Here we go again! Another celebrity [remember my piece on Katie Price?] comes before the courts, magistrates court that is, charged with a serious crime, and is basically let off. Huw Edwards. That’s who we are talking about just now. That doyen of the great British Broadcasting Corporation who, whilst married, paid a male teenager thousands of pounds for explicit sexual images of himself and he didn’t stop there: he even arranged to meet this teenager in person until he was chased at a railway station by the teenager’s stepfather.
How is it that Huw Edwards (in a separate and unrelated case) was later charged and pled guilty to making sickening category A indecent images – the most severe type – of children, some as young as seven – Walks. Free. From. Court.
All along we the public were told (by those who are supposed to know these things) that such charges carried up to three years in jail. But guess what? The chief magistrate (whatever his name is) certainly did not think this doyen of the British Broadcasting Corporation had any business being in jail. So, he sent him home. Well, he (laughingly) sentenced Huw Edwards to six months custody, suspended for two years. Thereby telling the world and his dog that this offence of Huw Edwards is not that bad really. Huw Edwards ‘knew’ he would get off. Even though he made some show of coming to court with an overnight bag, he jolly well knew there was fat chance of him going to prison on the 15th of September 2024.
Did you see how arrogant, defiant and confident he looked every time he walked into court? And did you also see how smug he looked on the way out, still expected to be viewed as a television star?
So why wasn’t Huw Edwards, convicted sex offender, not given an immediate custodial sentence? Well, let’s see now. Ah yes. He’s got an inferiority complex because he failed to get into Oxford or Cambridge Universities. To say Huw Edwards has an inferiority complex is risible. There was no sign of inferiority when he graced our TV screens with the biggest news of the day.
Then there’s his father. By all accounts, portrayed in court as a ‘monster’. And that Edwards being brought up in Bridgend, South Wales didn’t help. Then there are his physical and mental health issues. He looked perfectly OK to me on TV. Funny how this became an issue and the first we heard about this was after he got caught. And as for forensic psychosexual therapist Dr Victoria Appleyard who asserts that there was a ‘tangible risk’ that Edwards would attempt suicide given his life had been irretrievably damaged – well, this wasn’t something that happened to Huw Edwards: this was something he brought on himself. Pardon me – but there’s no mention that he had attempted suicide since July 2023 when all this came to light. And how much are the medical experts being paid to say that Edwards wouldn’t do well in prison (in all my years working in the legal and criminal justice system, the convicted was never sent to prison to ‘do well’)? They state that he would be ‘exceptionally vulnerable’ due to him being ‘of public prominence’ and the nature of his crime. Money certainly talks!
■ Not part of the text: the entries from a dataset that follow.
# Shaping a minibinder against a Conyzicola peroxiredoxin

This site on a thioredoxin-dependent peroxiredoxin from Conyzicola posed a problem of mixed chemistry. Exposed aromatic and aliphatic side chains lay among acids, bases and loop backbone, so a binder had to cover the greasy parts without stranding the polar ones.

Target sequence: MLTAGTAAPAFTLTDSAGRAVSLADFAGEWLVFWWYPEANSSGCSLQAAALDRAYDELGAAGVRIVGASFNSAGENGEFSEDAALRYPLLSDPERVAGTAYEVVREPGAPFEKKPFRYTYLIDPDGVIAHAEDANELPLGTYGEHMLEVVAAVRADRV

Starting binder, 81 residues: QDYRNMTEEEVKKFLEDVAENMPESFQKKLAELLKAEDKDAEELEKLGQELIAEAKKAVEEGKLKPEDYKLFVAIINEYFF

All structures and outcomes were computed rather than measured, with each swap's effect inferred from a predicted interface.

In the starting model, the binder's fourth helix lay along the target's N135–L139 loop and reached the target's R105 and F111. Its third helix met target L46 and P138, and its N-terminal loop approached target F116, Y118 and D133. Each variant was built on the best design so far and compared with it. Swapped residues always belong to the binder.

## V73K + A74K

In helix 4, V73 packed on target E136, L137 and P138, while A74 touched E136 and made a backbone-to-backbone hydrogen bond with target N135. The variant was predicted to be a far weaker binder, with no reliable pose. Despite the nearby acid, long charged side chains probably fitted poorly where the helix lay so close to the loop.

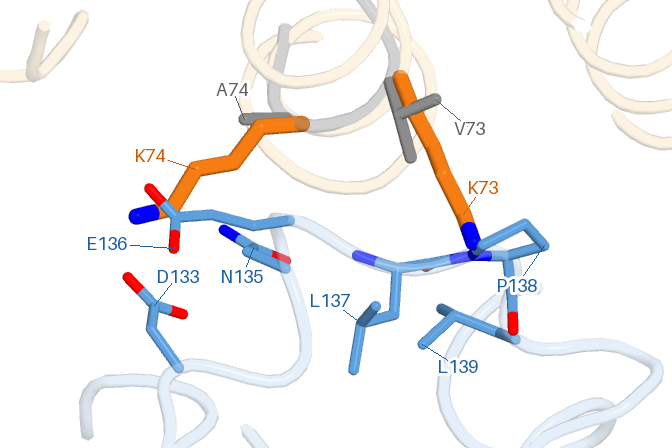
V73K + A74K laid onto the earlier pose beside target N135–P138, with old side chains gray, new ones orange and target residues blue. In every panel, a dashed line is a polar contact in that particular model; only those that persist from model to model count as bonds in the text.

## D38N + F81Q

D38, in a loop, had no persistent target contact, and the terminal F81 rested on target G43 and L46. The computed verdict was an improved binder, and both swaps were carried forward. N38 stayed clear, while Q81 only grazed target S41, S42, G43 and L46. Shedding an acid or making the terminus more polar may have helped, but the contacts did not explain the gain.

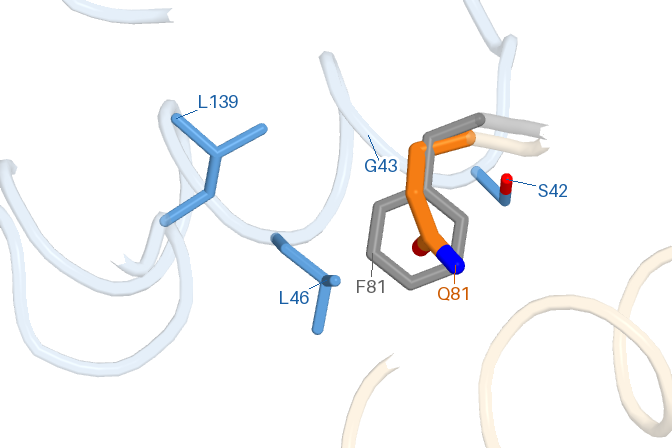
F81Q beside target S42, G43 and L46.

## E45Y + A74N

Furthermore, the chief magistrate said that Edwards did not pose a risk to the public or children. Not pose a risk to the public? Not pose a risk to children? Er, was this chief magistrate in the courtroom when the case was being heard? And all the fawning chief magistrate, blinded by Edwards’s status, could say to this felon, is that his reputation is in tatters. Pass the Kleenex!
Even his defence counsel Philip Evans KC pointed out to the court that ‘it is obvious [he is sure] that Huw Edwards is not just of good character but of exceptional character’. Come again! I’d be hard-pressed to describe a married man with five children as being of ‘exceptional character’ after he has been paying a male teenager large sums of money for sexually explicit photos (which are not in dispute). Or for that matter, a 63-year-old married man who indulged in immoral and unlawful sexual interest in children. A man who had betrayed his colleagues and his employers. As for Edwards being ‘truly sorry’, don’t make me laugh. That’s what his high-price lawyers are paid to say.
I tell you what. If he wasn’t still taking that fat paycheck from the great British Broadcasting Corporation, even after he was suspended, he would not have been able to afford the likes of Philip Evans KC. As the saying goes – he gamed the system.